トゥアン竜血デッキに良く使われてきたヤンドーラは、上述のように、火炎ダメージの割合が少なくなったリアン竜血デッキでは手駒を圧迫する割に旨味が得にくくなってきていると感じます。
グラスムンチャーが使えるようになる来月からは、恐らく闘化ジュディとグラスムンチャーの2オーラが採用されそうですが、それまでは多少HPが下がることを許容して進化ランドタイラントを編成するかどうかを個人が好みで判断する、という感じになりそうかなと思います。
なお、竜闘化リアンと闘化真紅がアンロックされた今タームのロイヤルバトルでは、ご存知の通りリアン竜血デッキがインパクトを与えています。グローリーとは違って実装後2ヶ月の猶予期間がないロイヤルバトルでは、既に闘化ジュディとグラスムンチャーの2オーラが広く編成されている模様です。
リアン竜血はかなり戦える

今月の初め頃、デッキ編成を煮詰めながらリアン竜血デッキで潜り始めた頃に10連勝することができました。
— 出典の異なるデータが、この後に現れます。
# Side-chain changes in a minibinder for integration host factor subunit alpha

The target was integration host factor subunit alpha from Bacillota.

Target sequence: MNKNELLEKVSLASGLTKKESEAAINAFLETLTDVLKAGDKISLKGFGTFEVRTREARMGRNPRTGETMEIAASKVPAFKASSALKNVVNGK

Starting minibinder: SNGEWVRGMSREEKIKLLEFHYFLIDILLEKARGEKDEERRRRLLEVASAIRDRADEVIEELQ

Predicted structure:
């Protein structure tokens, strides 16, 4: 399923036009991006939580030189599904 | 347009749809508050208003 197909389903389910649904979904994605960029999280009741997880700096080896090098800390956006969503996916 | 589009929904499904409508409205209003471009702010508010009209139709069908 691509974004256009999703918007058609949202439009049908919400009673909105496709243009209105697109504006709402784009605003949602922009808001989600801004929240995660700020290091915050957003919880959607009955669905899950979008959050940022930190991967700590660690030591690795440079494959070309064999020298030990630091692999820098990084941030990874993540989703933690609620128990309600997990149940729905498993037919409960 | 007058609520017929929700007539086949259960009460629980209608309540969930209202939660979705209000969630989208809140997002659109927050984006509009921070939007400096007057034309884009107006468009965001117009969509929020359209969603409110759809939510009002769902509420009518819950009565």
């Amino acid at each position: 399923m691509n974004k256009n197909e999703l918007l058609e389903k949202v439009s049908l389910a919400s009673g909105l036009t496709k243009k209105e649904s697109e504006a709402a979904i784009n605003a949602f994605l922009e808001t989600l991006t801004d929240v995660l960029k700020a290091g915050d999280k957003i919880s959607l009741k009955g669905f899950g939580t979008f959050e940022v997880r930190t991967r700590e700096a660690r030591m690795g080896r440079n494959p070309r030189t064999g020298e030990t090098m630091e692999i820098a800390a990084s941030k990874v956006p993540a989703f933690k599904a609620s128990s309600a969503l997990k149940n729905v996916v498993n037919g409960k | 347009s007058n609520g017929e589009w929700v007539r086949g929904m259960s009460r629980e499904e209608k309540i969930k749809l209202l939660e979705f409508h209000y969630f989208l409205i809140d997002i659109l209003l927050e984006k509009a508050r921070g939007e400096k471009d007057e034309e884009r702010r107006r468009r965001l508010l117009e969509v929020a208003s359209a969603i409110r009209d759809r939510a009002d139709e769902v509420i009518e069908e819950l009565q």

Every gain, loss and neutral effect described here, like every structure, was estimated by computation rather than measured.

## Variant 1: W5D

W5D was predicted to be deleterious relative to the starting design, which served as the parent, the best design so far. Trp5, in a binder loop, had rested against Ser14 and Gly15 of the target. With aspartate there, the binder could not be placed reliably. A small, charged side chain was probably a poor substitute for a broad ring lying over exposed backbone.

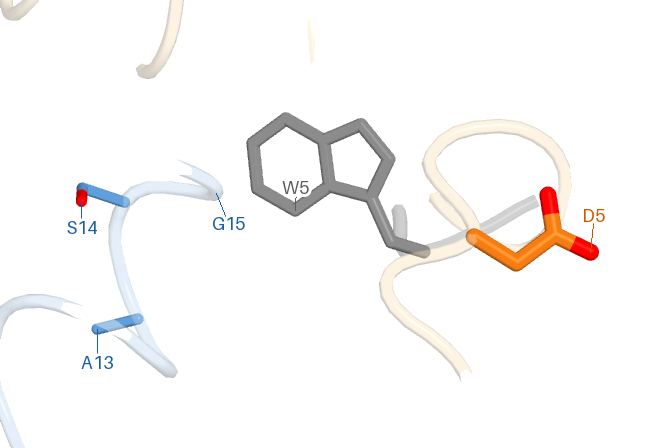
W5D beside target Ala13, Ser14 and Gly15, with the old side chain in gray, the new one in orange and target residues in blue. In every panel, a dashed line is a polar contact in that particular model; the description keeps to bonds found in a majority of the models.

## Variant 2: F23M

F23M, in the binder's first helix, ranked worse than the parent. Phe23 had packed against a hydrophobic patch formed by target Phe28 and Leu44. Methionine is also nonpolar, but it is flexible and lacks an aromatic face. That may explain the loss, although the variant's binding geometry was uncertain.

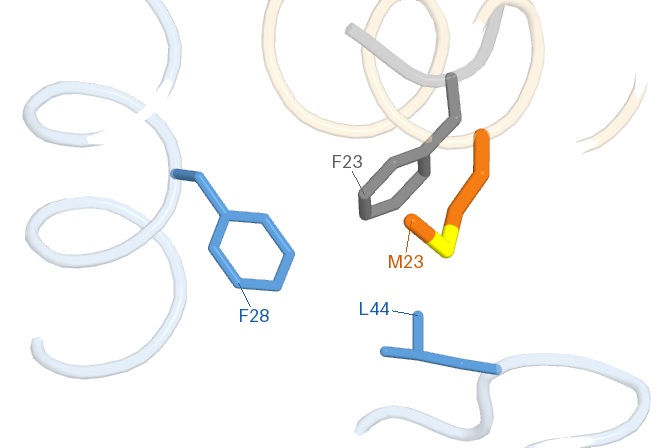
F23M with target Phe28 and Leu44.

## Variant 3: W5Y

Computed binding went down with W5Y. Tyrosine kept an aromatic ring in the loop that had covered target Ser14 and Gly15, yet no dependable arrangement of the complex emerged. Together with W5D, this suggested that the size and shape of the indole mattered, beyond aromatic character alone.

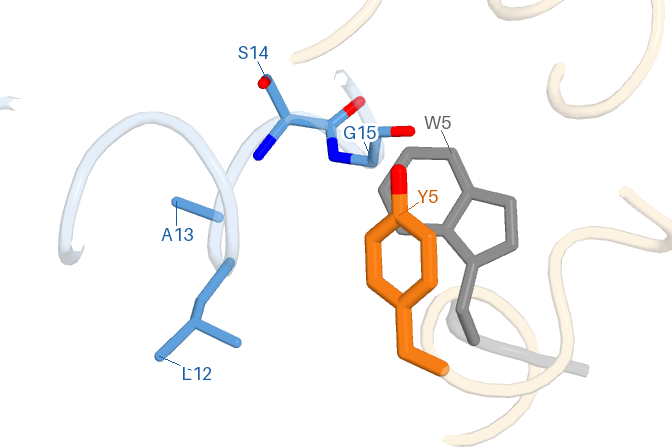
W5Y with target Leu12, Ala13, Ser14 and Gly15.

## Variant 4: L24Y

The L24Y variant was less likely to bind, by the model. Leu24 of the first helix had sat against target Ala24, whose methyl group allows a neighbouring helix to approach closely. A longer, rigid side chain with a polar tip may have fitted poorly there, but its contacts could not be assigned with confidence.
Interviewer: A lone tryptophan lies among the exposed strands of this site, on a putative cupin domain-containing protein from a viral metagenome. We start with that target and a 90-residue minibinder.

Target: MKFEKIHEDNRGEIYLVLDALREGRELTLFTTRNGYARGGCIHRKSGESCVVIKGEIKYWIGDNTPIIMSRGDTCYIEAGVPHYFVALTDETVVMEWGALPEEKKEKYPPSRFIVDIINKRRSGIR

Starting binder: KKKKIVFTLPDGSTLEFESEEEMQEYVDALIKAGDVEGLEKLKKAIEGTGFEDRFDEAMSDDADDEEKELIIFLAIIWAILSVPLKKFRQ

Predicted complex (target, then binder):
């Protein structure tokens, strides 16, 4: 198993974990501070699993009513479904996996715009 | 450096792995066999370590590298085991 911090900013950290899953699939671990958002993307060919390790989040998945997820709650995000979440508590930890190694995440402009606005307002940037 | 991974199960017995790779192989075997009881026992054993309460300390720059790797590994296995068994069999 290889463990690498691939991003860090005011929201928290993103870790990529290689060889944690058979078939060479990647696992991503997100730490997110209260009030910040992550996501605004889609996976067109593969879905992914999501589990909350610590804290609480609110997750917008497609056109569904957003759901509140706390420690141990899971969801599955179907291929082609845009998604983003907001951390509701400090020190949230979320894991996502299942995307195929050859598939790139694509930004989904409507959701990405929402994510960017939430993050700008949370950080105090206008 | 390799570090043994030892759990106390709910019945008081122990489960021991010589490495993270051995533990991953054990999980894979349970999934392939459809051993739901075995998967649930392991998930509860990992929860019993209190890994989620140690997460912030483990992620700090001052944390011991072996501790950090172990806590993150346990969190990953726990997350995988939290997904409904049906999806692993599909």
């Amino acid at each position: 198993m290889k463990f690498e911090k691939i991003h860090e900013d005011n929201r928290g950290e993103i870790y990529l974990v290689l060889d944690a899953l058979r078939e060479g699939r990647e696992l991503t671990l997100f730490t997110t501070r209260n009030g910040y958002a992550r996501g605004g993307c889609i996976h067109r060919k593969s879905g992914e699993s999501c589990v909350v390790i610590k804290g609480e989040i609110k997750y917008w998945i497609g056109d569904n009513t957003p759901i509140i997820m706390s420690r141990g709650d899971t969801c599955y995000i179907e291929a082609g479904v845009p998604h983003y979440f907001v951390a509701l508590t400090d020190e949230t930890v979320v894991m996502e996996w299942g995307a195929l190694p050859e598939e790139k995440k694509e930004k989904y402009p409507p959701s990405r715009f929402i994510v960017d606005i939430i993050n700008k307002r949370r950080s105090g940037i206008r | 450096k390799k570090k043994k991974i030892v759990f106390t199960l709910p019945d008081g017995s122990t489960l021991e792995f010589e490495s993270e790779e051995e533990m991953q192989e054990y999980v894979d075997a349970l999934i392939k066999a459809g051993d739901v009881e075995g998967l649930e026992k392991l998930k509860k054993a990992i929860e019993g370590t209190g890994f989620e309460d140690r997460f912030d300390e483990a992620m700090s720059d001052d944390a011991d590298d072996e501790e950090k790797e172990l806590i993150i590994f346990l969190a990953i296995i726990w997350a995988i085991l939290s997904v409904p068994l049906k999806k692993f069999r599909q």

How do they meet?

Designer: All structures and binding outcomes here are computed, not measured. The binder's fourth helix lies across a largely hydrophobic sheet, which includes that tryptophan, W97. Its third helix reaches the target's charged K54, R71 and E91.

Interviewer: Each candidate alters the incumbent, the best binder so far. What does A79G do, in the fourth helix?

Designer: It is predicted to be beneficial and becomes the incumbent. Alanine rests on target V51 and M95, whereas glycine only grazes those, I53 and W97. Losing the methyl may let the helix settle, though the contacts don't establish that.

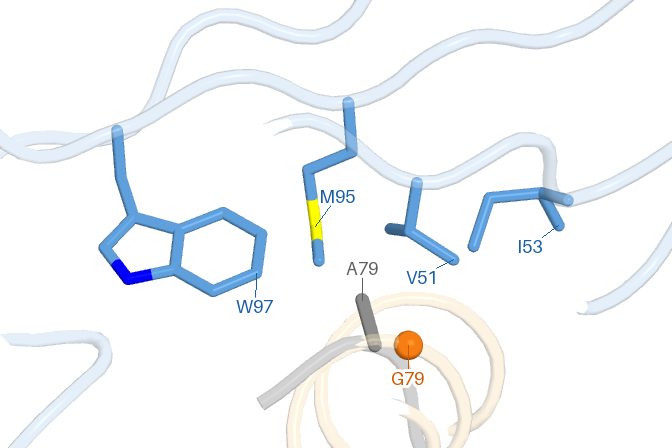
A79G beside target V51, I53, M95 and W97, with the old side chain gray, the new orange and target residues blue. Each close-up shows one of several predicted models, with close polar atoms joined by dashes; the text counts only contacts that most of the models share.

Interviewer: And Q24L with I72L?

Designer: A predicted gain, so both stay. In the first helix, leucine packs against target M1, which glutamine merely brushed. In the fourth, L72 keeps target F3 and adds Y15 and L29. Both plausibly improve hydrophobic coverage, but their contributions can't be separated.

これまで、トゥアン竜血で苦しさを感じていたヨアケ閃撃やツクヨミ、神殴りなどにも十分対等に戦える印象で好感触でした。
(10連勝してもなお731ポイントなのは、月始めに冒険クゥパやクピレーディアなど様々な実験デッキを組んで周回し、見事にポイントを溶かしに溶かしていたためです…触れないでください)
まとめ
竜闘化リアンの竜血デッキは低コスト帯でも少しずつ存在感を増してきているように感じます。
コスト200では全体火炎・獄炎を多く搭載できる火炎軸のトゥアンがまだまだ活躍すると思われる一方で、グローリーなど低コスト帯の竜血デッキはリアン竜血へのシフトが進行していきそうな気がしますので、低コスト帯に興味があってデッキを組むことができる人はチャレンジしてみて欲しいと思います。